Black-tailed godwits, Leighton Moss

Thursday, 1 May 2025

Cutacre

Goldfinch, Cumbermere Lane 

A series of whims and some bus station bingo had me getting off the 132 at Tyldesley Town Hall and walking up Common Lane towards Cutacre Country Park. It was another sunny day, the warmest of the year so far, and it seemed right for one of those walks that are accompanied by butterflies and warblers.

House sparrow, Cumbermere Lane 

As I walked up Common Lane onto Cumbermere Lane the trees and bushes were noisy with birdsong. Blackcaps, dunnocks and wrens sang from hidden places, robins jumped onto branches to pose as they sang, woodpigeons sang in their sleep in the treetops. House sparrows chattered and sang in the hedgerows by the farmland. A garbled symphony from a wayside copse included robin, blackcap, blackbird, wren and a garden warbler which was a devil to pick out from the crowd. Goldfinches and greenfinches twittered as they flew by. Swallows and long-tailed tits sat on telegraph wires and posed for the camera until they were in focus, spadgers and goldfinches were more obliging. There were hordes of butterflies and they were nearly all large whites and speckled woods with a few flutters-by by orange tips. I saw the only peacock butterfly of the day crossing the road in Tyldesley.

Cumbermere Lane 

A buzzard soared high over the wood then floated down over the railway and was squabbled at by gulls. The first of many whitethroats of the day sang from the field behind the cattery. Willow warblers sang from the trees by the railway.

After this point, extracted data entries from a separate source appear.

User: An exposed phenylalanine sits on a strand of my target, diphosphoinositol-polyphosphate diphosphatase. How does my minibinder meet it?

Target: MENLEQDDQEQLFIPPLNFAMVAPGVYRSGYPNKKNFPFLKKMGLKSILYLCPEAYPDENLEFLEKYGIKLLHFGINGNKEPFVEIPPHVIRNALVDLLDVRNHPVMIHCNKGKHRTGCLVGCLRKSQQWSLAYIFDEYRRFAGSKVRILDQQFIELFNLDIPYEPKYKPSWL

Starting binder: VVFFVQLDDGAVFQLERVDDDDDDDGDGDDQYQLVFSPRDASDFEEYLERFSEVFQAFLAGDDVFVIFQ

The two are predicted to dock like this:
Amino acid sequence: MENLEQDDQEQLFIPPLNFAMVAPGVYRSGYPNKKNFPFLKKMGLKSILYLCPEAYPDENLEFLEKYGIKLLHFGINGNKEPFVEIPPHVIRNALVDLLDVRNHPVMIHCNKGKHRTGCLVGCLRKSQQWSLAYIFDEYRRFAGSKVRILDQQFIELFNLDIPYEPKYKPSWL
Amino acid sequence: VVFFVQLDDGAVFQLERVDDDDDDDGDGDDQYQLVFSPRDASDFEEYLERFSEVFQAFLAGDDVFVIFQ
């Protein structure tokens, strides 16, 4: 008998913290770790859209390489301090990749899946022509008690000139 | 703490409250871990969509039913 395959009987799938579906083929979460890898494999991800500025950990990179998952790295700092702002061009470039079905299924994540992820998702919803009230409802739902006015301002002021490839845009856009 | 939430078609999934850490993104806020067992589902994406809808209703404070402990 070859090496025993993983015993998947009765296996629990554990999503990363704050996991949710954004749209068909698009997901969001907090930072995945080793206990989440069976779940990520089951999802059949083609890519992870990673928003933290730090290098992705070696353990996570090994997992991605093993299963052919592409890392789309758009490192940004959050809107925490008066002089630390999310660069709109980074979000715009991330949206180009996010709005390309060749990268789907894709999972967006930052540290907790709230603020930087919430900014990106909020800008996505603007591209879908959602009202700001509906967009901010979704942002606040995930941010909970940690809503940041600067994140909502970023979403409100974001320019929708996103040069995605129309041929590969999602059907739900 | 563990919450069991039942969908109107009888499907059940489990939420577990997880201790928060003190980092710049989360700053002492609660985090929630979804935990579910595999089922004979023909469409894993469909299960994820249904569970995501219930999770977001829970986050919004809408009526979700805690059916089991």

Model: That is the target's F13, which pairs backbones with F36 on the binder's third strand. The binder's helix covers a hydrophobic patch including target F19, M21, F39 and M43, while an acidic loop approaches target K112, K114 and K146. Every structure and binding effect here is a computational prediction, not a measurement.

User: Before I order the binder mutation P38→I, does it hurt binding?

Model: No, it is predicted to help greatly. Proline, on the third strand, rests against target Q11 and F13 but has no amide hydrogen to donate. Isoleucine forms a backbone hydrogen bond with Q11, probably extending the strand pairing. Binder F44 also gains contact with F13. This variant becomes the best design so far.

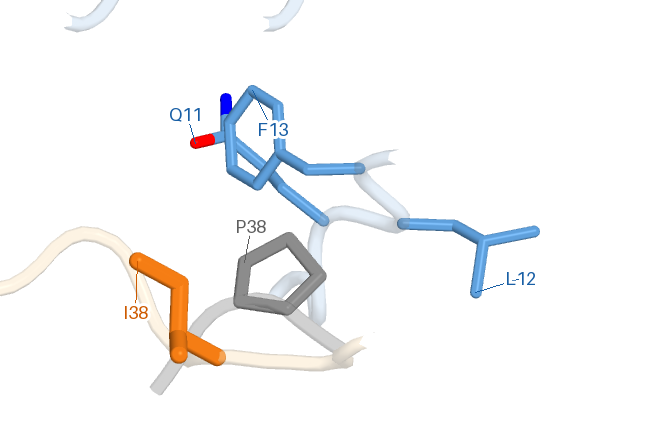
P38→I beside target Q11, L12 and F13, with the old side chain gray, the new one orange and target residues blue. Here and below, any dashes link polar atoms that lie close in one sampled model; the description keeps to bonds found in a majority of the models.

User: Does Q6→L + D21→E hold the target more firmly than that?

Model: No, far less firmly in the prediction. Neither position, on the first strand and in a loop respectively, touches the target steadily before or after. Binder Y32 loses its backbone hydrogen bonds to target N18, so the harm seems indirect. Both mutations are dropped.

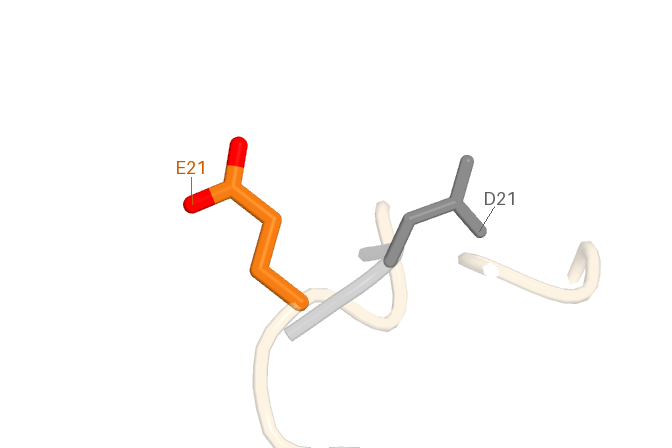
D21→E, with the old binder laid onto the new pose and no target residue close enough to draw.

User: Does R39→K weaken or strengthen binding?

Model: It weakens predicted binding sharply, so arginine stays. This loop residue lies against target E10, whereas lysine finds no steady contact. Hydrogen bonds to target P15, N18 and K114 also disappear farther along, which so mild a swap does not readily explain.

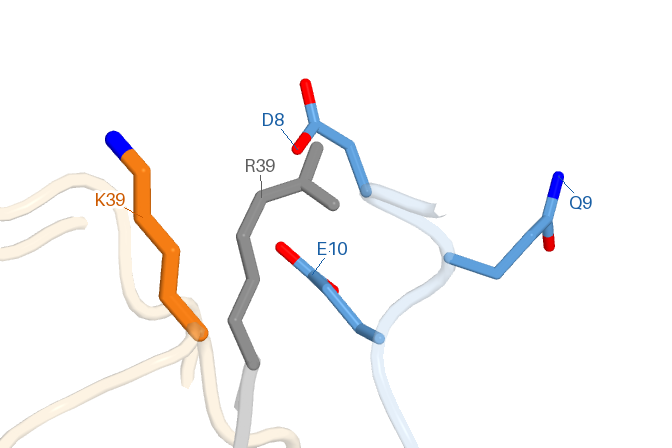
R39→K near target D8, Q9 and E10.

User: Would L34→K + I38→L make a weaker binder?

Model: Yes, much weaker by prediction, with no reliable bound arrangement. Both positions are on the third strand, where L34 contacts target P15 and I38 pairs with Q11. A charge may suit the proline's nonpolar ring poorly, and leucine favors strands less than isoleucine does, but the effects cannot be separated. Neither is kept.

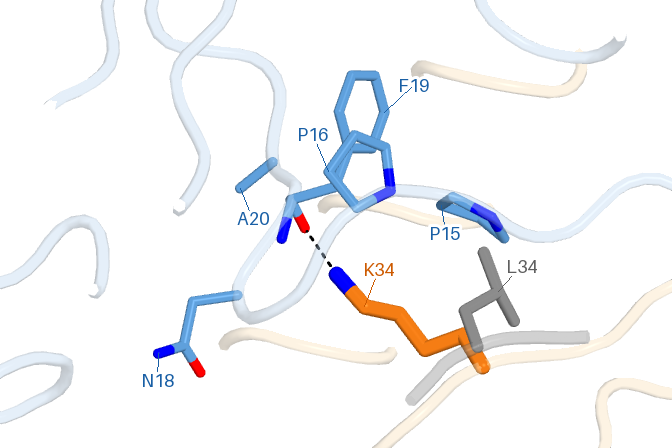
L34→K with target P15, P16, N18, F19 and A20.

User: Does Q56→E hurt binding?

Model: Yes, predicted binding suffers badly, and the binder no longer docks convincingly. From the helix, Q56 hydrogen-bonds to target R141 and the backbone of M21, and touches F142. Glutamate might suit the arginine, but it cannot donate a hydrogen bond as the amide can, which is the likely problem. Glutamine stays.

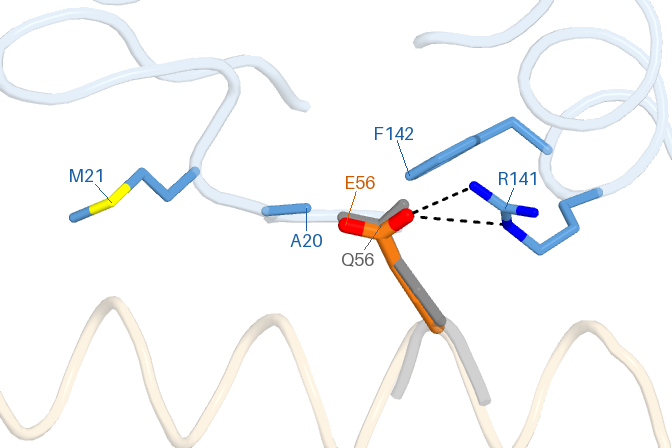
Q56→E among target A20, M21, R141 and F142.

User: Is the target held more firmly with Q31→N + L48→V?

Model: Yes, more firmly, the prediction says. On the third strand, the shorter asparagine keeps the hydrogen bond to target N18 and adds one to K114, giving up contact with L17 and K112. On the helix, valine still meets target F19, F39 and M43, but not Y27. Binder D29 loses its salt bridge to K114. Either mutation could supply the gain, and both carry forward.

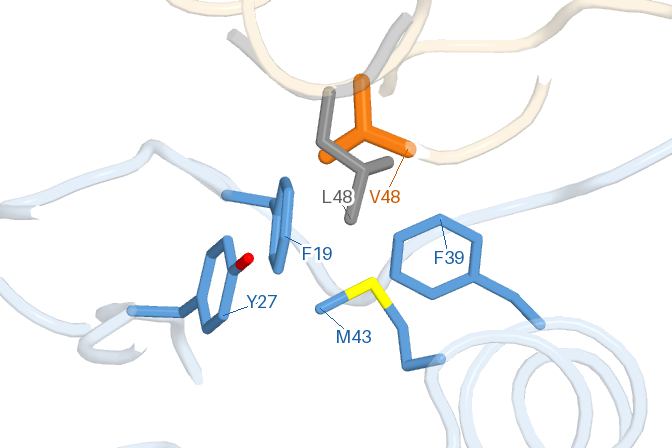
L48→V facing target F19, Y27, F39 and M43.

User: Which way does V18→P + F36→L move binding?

I walked up Engine Road, let on to a chap and his very suspicious dog as I scanned around looking, and eventually finding, the lapwings nesting in the fields, and crossed the bridge into Cutacre.

Whitethroat, Cutacre Country Park 

Whitethroats, wrens, chiffchaffs and willow warblers sang in the trackside trees. They were almost drowned out by the calls of the gulls passing to and fro between Swan Lake and the fields on the other side of the tracks. Oddly, though most of the gulls passing to and fro were lesser black-backs the majority of the gulls settled at either end were herring gulls. And there were lots of them.

Herring gulls and lesser black-backs, Swan Lake 

Pairs of Canada geese grazed the banks, a couple of pairs each of mallards and gadwalls cruised about. Coots squabbled, dabchicks hinneyed, moorhens kept their heads down and got on with their feeding. It took ages to find the pair of tufted ducks and there was only the one mute swan. It was all the same but very different to the scene a few weeks back.

Herring gulls and lesser black-backs, Swan Lake 

I got talking to a couple of chaps who were out for a walk. They were regulars and told me about the stoats, owls and kingfishers they've seen over the years and asked about birds they'd seen which turned out to be grey wagtails and stonechats. The question "Have you seen much about?" terrified me as I don't know how to pitch the answer and I always seem a bit stand-offish while I'm trying to decide whether to decide whether or not the answer will make their eyes glaze over. At least this time of year I can always fall back on: "It's good to see the swallows back, isn't it?" as a placeholder.

While we were talking the swallows zipped across the meadow and the skylarks started singing. Walking on I watched a pair of skylarks chasing off an interloper that had dared to sing on their patch. A few linnets and reed buntings flew by and a party of goldfinches twittered all the way over to the trackside trees.

Walking down to Engine Road 

I took the path that swings North over the farm then swoops back down to join Engine Road. Wrens and whitethroats sang in the hawthorn bushes. A sedge warbler reeled, appropriately enough, from the sedges in the boggy field by the path and reed buntings sang from any bit of vegetation as took their fancy. A buzzard floated overhead, I wasn't convinced it was the same bird as I saw earlier but couldn't work out what was different about it. It might just have been it was closer and flying in direct flight.

Reed bunting

The walk down Engine Road into Atherton was accompanied by more robins, wrens, dunnocks and sedge warblers and lots more large whites and orange tips. A kestrel protested noisily from a telegraph pole after being barracked by carrion crows. It had been a very pleasant couple of hours' walk. I debated moving on to another site, realised I'd be hitting busy traffic in Leigh or Bolton if I did so, called it quits. Why spoil a good time?